■ The task:
Copy out each line of the entries below in which the string "Repeated" appears.

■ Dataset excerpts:
=====
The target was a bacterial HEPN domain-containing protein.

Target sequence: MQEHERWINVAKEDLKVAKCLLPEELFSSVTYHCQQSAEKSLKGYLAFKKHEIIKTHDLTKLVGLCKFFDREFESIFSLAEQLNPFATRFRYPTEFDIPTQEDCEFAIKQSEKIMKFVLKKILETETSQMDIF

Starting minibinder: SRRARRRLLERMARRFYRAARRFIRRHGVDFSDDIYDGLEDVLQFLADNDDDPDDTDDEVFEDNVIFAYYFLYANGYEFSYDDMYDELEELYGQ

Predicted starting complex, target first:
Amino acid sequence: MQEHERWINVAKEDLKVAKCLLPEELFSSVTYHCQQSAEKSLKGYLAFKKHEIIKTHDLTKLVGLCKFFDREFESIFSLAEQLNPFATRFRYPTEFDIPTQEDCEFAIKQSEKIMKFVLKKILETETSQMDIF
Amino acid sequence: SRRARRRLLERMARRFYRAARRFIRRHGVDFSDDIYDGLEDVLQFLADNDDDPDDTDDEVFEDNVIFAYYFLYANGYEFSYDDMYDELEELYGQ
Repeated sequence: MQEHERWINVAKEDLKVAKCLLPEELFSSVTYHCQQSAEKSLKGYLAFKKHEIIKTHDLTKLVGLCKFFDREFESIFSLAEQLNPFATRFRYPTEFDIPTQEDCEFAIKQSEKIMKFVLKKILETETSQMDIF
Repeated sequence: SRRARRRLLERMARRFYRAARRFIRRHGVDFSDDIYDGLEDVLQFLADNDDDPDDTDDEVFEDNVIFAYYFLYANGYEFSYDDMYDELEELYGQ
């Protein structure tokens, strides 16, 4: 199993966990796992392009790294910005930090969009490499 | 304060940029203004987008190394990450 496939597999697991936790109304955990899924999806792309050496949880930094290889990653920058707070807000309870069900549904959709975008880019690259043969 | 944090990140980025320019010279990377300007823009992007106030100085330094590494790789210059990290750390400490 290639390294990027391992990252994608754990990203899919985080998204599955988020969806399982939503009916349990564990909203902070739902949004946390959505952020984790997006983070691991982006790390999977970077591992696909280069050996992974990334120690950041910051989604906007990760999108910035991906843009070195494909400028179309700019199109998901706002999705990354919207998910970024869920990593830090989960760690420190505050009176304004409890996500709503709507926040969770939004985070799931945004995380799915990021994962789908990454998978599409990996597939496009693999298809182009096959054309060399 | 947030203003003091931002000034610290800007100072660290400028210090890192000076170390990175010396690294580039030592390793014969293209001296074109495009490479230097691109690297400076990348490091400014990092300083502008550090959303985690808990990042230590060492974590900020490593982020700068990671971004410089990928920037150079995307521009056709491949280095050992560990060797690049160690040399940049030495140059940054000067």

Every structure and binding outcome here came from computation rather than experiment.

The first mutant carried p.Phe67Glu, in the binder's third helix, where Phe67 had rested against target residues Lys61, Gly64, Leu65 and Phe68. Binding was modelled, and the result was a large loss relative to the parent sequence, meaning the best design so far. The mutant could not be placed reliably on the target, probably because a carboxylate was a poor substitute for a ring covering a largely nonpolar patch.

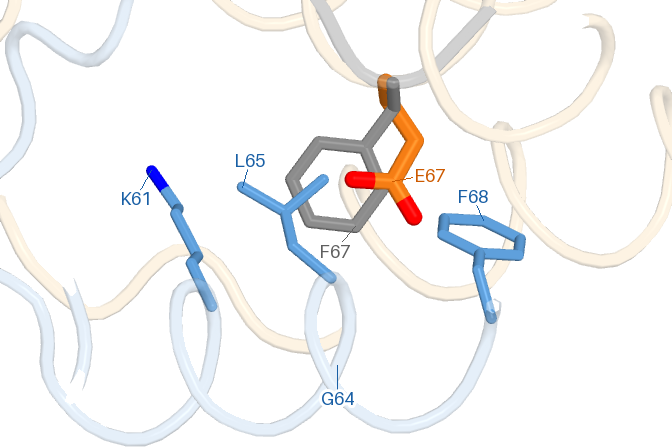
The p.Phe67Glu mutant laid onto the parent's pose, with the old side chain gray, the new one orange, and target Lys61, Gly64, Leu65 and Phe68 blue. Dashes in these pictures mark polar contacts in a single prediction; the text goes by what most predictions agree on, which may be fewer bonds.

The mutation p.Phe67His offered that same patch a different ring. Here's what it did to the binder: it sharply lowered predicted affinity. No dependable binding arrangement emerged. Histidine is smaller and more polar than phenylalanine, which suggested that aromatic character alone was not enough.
=====
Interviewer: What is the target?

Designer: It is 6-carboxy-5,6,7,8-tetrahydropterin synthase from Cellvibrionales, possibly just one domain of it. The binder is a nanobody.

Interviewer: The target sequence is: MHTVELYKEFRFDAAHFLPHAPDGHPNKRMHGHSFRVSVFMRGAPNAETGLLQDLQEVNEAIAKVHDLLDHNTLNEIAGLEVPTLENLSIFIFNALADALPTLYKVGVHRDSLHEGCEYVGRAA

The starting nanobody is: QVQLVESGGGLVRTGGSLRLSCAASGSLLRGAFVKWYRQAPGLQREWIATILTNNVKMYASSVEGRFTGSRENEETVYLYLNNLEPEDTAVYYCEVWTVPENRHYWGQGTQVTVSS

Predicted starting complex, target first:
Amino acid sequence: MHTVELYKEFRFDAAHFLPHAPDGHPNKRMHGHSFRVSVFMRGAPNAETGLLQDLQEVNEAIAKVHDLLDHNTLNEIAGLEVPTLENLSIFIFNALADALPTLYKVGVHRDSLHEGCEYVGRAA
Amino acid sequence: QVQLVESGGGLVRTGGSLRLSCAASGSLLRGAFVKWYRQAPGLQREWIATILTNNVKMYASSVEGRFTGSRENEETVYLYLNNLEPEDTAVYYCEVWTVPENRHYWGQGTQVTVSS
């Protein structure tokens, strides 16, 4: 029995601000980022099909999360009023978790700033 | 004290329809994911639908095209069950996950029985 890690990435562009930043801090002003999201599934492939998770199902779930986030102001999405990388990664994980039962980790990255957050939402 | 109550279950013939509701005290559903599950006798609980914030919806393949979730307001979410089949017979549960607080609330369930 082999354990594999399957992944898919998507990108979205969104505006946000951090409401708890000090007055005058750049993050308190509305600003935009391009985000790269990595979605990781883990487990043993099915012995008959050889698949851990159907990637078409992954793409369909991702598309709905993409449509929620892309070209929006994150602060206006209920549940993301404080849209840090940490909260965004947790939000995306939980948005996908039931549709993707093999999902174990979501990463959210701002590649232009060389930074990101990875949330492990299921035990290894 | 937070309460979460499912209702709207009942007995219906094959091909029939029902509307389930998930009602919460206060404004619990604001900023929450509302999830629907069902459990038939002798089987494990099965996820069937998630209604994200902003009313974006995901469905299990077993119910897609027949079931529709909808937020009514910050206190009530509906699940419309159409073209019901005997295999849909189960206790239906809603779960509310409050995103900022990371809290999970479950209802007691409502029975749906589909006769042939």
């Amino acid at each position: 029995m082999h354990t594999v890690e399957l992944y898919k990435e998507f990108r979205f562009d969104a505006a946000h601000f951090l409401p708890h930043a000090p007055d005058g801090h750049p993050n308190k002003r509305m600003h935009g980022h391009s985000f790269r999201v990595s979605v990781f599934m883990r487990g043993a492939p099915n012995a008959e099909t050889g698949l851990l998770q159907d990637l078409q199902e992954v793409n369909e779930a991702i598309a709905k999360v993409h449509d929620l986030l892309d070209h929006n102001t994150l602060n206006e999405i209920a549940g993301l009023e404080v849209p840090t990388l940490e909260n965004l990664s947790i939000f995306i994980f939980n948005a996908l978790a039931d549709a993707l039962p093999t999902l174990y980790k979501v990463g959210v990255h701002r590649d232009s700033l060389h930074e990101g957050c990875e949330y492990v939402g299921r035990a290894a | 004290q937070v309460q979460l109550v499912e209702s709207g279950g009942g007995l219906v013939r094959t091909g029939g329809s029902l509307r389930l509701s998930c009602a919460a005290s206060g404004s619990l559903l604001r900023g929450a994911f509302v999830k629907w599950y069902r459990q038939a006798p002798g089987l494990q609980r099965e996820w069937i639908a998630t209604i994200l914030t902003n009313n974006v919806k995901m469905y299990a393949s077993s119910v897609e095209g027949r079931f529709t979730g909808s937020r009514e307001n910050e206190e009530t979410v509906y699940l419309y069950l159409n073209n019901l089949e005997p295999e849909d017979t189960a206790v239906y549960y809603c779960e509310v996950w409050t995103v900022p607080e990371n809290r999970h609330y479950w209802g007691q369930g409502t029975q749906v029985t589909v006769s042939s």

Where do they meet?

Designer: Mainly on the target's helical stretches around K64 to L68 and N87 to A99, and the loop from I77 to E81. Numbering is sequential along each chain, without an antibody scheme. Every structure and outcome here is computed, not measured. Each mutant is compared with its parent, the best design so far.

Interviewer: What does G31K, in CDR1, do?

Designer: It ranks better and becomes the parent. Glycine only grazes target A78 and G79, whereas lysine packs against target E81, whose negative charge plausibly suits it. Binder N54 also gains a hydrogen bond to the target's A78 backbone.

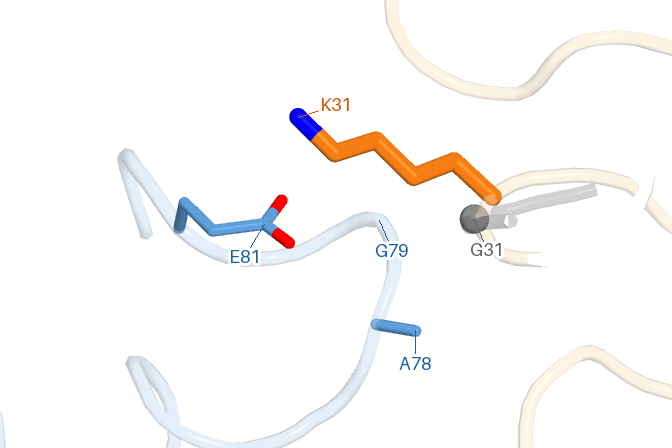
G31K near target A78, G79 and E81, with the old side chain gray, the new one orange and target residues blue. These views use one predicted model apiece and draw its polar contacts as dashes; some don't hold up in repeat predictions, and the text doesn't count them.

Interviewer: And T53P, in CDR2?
=====
■ Response area:
Repeated sequence: MQEHERWINVAKEDLKVAKCLLPEELFSSVTYHCQQSAEKSLKGYLAFKKHEIIKTHDLTKLVGLCKFFDREFESIFSLAEQLNPFATRFRYPTEFDIPTQEDCEFAIKQSEKIMKFVLKKILETETSQMDIF
Repeated sequence: SRRARRRLLERMARRFYRAARRFIRRHGVDFSDDIYDGLEDVLQFLADNDDDPDDTDDEVFEDNVIFAYYFLYANGYEFSYDDMYDELEELYGQ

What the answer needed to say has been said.